We connect the engine from the washing machine
After we found the wires we needed, it remains to connect them. To do this, we do the following.
According to the diagram, one end of the stator winding must be connected to the rotor brush. To do this, it is most convenient to make a jumper and insulate it. 
The jumper is highlighted in green in the image.
After that, we have two wires left: one end of the rotor winding and a wire going to the brush. They are what we need. These two ends are connected to a 220 V network.
As soon as you apply voltage to these wires, the motor will immediately begin to rotate. Washing machine motors are quite powerful, so be careful not to cause injury. It is best to pre-fix the motor on a flat surface.

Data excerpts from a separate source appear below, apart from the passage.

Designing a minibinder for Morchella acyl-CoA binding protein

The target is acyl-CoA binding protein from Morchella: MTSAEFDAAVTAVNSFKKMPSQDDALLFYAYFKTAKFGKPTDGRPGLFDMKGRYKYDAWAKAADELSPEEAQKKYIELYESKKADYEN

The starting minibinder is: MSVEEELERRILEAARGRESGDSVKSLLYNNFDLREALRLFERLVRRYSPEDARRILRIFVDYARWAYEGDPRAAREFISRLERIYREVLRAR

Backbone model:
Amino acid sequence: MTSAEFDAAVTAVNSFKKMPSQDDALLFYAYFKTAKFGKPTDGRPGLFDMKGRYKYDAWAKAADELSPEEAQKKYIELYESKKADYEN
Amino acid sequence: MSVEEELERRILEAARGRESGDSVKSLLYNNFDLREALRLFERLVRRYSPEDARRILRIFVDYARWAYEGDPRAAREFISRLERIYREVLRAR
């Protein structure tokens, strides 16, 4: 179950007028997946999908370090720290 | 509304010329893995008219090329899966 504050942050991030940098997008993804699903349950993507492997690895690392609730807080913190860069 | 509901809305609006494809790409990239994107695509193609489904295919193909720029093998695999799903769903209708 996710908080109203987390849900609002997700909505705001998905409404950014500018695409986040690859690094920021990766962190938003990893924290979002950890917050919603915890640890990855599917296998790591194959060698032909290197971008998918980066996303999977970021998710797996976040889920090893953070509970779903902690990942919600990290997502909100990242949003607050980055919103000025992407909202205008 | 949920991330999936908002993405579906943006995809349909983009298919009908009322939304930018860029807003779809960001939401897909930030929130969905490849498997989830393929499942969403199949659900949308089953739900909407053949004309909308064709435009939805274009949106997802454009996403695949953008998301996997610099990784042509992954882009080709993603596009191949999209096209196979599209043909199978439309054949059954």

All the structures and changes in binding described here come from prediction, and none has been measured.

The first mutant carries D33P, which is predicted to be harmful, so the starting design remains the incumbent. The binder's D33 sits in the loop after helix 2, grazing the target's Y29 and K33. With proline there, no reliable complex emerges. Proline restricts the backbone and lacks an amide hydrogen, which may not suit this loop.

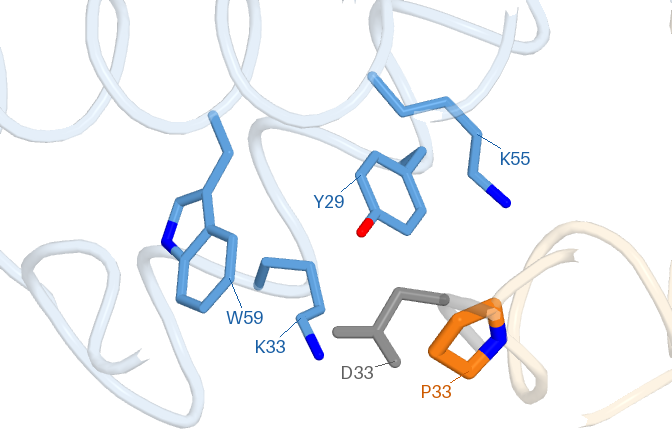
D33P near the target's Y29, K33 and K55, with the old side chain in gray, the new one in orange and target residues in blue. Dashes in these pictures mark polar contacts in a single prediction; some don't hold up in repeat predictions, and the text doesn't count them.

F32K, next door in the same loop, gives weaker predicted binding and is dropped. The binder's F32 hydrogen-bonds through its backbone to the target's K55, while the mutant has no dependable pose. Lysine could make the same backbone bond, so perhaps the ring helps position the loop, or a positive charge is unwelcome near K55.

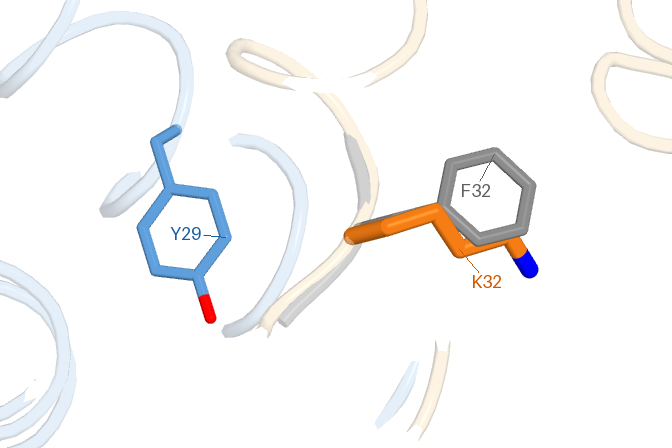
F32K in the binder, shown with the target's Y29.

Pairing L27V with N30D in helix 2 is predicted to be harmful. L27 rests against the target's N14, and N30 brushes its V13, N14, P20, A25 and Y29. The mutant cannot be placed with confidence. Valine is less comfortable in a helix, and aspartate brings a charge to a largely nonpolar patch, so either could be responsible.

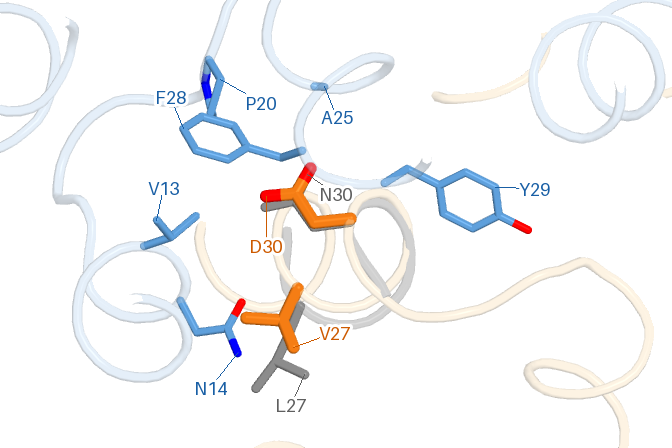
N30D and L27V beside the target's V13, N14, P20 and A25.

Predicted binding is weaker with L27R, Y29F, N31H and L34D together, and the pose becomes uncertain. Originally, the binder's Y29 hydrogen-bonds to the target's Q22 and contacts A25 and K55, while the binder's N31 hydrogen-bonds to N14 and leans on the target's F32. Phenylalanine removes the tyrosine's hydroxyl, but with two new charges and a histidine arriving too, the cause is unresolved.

If you want to change the rotation of the motor in the other direction, then you just need to throw a jumper to other contacts, swap the wires of the rotor brushes. See the diagram for what it looks like. 

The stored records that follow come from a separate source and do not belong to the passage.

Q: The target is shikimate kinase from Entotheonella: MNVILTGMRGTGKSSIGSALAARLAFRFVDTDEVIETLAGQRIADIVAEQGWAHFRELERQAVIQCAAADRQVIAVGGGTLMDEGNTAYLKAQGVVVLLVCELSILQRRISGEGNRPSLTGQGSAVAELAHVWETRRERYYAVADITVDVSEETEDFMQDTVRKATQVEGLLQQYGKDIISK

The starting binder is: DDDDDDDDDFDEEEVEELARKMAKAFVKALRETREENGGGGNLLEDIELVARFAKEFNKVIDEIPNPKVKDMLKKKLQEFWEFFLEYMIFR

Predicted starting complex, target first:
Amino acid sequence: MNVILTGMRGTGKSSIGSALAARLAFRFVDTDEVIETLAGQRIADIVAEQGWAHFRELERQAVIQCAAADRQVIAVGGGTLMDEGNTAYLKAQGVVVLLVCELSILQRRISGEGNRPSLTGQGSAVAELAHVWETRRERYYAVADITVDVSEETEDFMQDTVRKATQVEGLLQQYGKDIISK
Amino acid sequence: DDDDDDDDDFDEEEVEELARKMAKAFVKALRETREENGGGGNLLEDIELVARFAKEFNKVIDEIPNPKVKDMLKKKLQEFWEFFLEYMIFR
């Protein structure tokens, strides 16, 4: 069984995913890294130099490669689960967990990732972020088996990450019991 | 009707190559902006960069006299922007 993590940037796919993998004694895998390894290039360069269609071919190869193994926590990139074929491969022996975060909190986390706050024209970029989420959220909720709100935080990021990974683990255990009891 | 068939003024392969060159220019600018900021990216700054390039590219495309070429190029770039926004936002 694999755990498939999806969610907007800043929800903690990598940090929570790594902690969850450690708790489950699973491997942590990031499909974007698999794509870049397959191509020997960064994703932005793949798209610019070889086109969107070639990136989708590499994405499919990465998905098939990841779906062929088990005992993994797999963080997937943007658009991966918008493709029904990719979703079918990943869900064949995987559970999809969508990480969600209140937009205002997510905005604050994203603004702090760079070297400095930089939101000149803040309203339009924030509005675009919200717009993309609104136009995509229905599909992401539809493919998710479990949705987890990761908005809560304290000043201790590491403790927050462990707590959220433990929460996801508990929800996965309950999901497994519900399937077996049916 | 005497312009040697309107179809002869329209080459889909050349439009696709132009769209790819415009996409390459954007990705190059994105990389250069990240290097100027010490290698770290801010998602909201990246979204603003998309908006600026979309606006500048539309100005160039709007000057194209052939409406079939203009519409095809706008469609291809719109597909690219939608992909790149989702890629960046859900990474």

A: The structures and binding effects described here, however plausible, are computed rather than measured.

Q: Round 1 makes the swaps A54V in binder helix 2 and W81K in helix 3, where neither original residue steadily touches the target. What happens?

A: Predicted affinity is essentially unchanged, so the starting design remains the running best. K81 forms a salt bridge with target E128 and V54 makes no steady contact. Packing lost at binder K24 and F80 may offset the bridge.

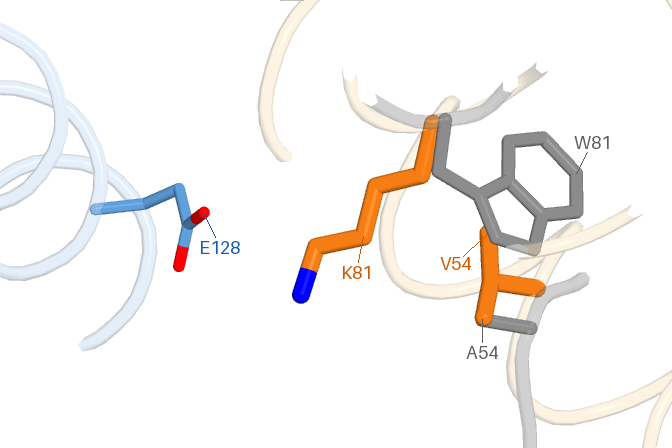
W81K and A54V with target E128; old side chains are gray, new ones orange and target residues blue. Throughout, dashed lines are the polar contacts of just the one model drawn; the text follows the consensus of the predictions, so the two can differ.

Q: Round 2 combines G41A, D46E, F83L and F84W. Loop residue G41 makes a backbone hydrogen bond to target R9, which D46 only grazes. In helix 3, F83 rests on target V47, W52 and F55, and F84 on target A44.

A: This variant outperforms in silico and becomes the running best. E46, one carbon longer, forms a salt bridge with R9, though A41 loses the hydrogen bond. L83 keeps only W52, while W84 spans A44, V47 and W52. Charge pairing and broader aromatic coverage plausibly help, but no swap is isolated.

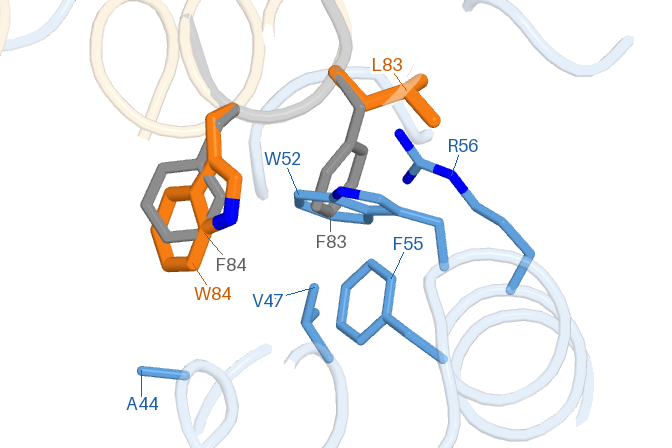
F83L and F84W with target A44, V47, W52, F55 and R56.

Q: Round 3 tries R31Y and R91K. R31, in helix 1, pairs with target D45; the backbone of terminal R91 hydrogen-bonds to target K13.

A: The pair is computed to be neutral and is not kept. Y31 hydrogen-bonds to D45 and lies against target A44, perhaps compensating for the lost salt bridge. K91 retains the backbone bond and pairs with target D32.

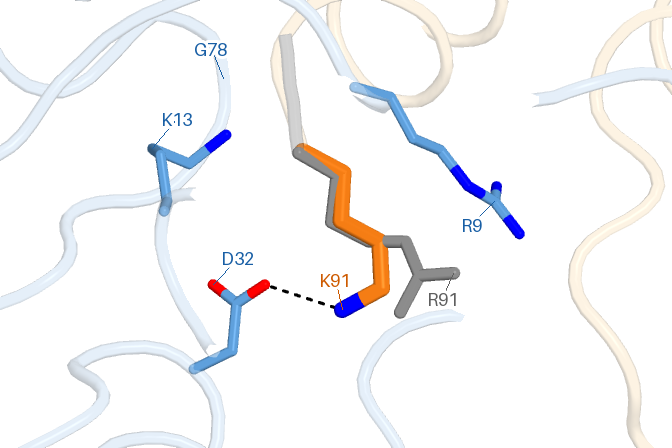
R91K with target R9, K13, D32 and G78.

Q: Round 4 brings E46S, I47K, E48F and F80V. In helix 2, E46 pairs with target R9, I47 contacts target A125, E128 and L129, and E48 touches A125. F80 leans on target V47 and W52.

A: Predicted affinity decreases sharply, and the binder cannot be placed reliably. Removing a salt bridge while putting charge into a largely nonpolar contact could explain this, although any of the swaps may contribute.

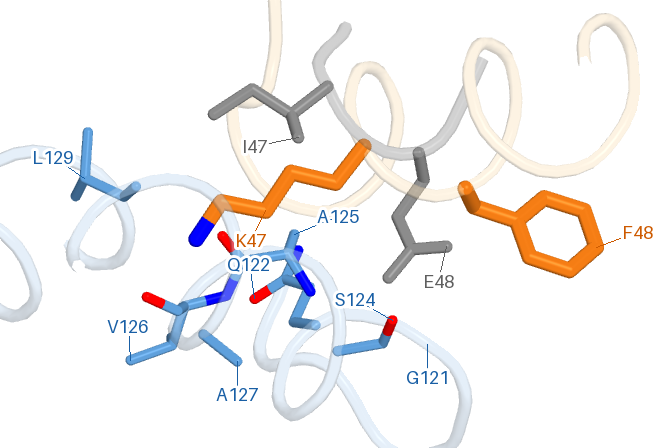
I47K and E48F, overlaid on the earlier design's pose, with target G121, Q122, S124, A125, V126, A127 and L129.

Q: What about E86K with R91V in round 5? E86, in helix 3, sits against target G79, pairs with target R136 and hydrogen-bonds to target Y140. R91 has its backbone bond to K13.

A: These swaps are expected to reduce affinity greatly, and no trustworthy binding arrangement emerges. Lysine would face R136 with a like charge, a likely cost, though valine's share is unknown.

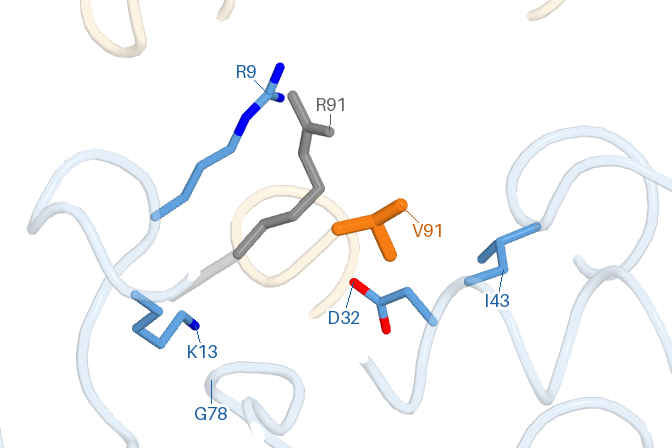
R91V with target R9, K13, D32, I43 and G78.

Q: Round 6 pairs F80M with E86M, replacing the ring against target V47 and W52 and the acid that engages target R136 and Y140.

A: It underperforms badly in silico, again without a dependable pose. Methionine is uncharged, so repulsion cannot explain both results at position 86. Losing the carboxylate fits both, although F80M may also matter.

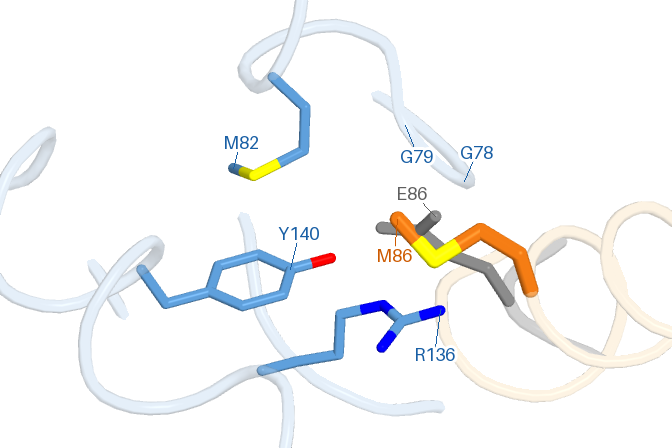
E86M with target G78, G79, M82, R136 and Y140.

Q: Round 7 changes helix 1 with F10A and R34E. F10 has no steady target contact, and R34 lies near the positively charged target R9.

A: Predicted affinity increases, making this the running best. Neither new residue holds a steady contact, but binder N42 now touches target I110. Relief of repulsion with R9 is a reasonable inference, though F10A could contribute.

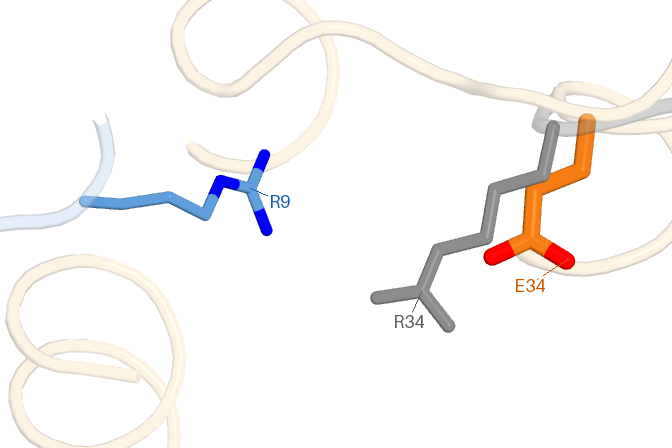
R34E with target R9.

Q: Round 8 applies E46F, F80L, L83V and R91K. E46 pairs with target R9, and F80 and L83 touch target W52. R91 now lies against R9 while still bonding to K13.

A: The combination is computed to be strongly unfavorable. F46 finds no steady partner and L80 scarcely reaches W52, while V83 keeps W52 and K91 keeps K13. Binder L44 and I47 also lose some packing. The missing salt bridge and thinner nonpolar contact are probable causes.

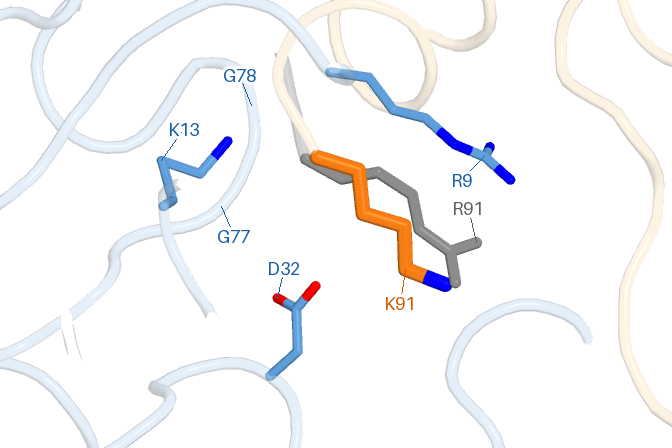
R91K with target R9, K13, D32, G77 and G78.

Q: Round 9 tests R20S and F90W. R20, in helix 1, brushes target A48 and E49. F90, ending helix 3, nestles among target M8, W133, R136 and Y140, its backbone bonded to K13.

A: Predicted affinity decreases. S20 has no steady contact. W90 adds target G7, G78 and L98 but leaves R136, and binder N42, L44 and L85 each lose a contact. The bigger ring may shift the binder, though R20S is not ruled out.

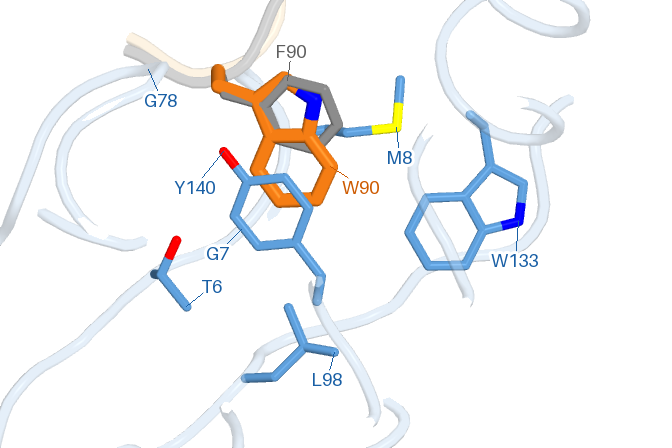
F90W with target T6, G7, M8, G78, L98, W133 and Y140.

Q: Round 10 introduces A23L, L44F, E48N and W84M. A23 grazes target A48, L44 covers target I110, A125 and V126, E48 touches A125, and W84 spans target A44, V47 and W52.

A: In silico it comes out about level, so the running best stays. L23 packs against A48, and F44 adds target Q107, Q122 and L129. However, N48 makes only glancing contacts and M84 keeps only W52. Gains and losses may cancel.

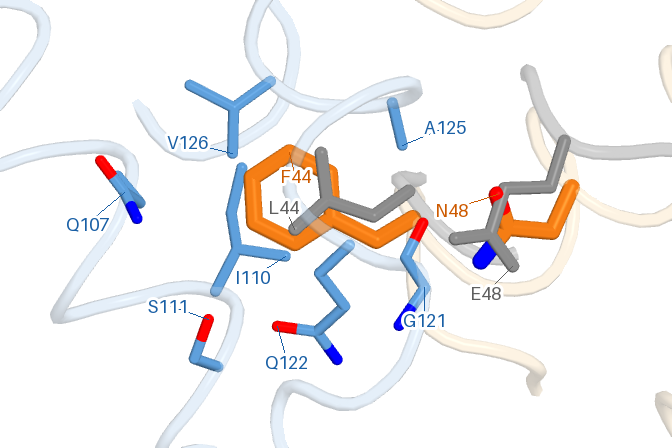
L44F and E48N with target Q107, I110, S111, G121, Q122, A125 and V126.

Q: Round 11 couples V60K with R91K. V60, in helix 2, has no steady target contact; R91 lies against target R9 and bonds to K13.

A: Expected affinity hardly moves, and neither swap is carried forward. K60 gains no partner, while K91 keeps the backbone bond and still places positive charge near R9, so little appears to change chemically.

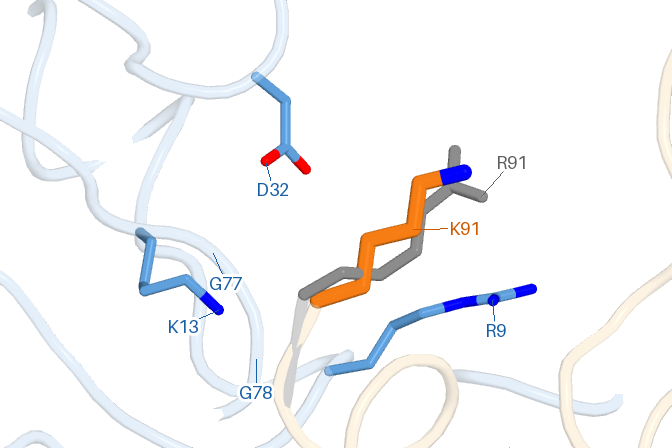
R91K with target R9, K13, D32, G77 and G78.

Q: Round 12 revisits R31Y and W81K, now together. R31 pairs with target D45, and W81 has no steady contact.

If you did everything right, the motor will start to rotate. If this does not happen, then check the engine for performance and after that draw conclusions.
Connecting the motor of a modern washing machine is quite simple, which cannot be said about old machines. Here the scheme is slightly different.
Connecting the motor of an old washing machine
Connecting the motor of an old washer is a little more complicated and will require you to find the right windings yourself with a multimeter. To find the wires, ring the motor windings and find a pair. 
To do this, switch the multimeter to measure resistance, touch the first wire with one end, and find its pair with the second in turn. Write down or remember the resistance of the winding - we will need it.
Then, similarly, find the second pair of wires and fix the resistance. We got two windings with different resistance. Now you need to determine which one is working and which is launcher. Everything is simple here, the resistance of the working winding should be less than that of the starting one.
To start an engine of this kind, you will need a button or a start relay. A button is needed with a non-fixable contact and, for example, a button from a doorbell will do.
Now we connect the engine and the button according to the scheme: But the excitation winding (OV) is directly supplied with 220 V. The same voltage must be applied to the starting winding (PO), only to start the engine for a short time, and turn it off - this is what the button is for ( SB).
We connect the OB directly to the 220V network, and connect the software to the 220V network through the SB button. 
- ON - starting winding. It is intended only for starting the engine and is activated at the very beginning, until the engine starts to rotate.
- OV - excitation winding. This is a working winding that is constantly in operation, and it rotates the engine all the time.
- SB - a button with which voltage is applied to the starting winding and, after starting the motor, turns it off.
After you have made all the connections, it is enough to start the engine from the washing machine. To do this, press the SB button and, as soon as the engine starts to rotate, release it.
In order to reverse (motor rotation in the opposite direction), you need to swap the contacts of the software winding. This will cause the motor to rotate in the opposite direction.
Everything, now the motor from the old washer can serve you as a new device.
Before starting the engine, be sure to fix it on a flat surface, because its rotational speed is quite large.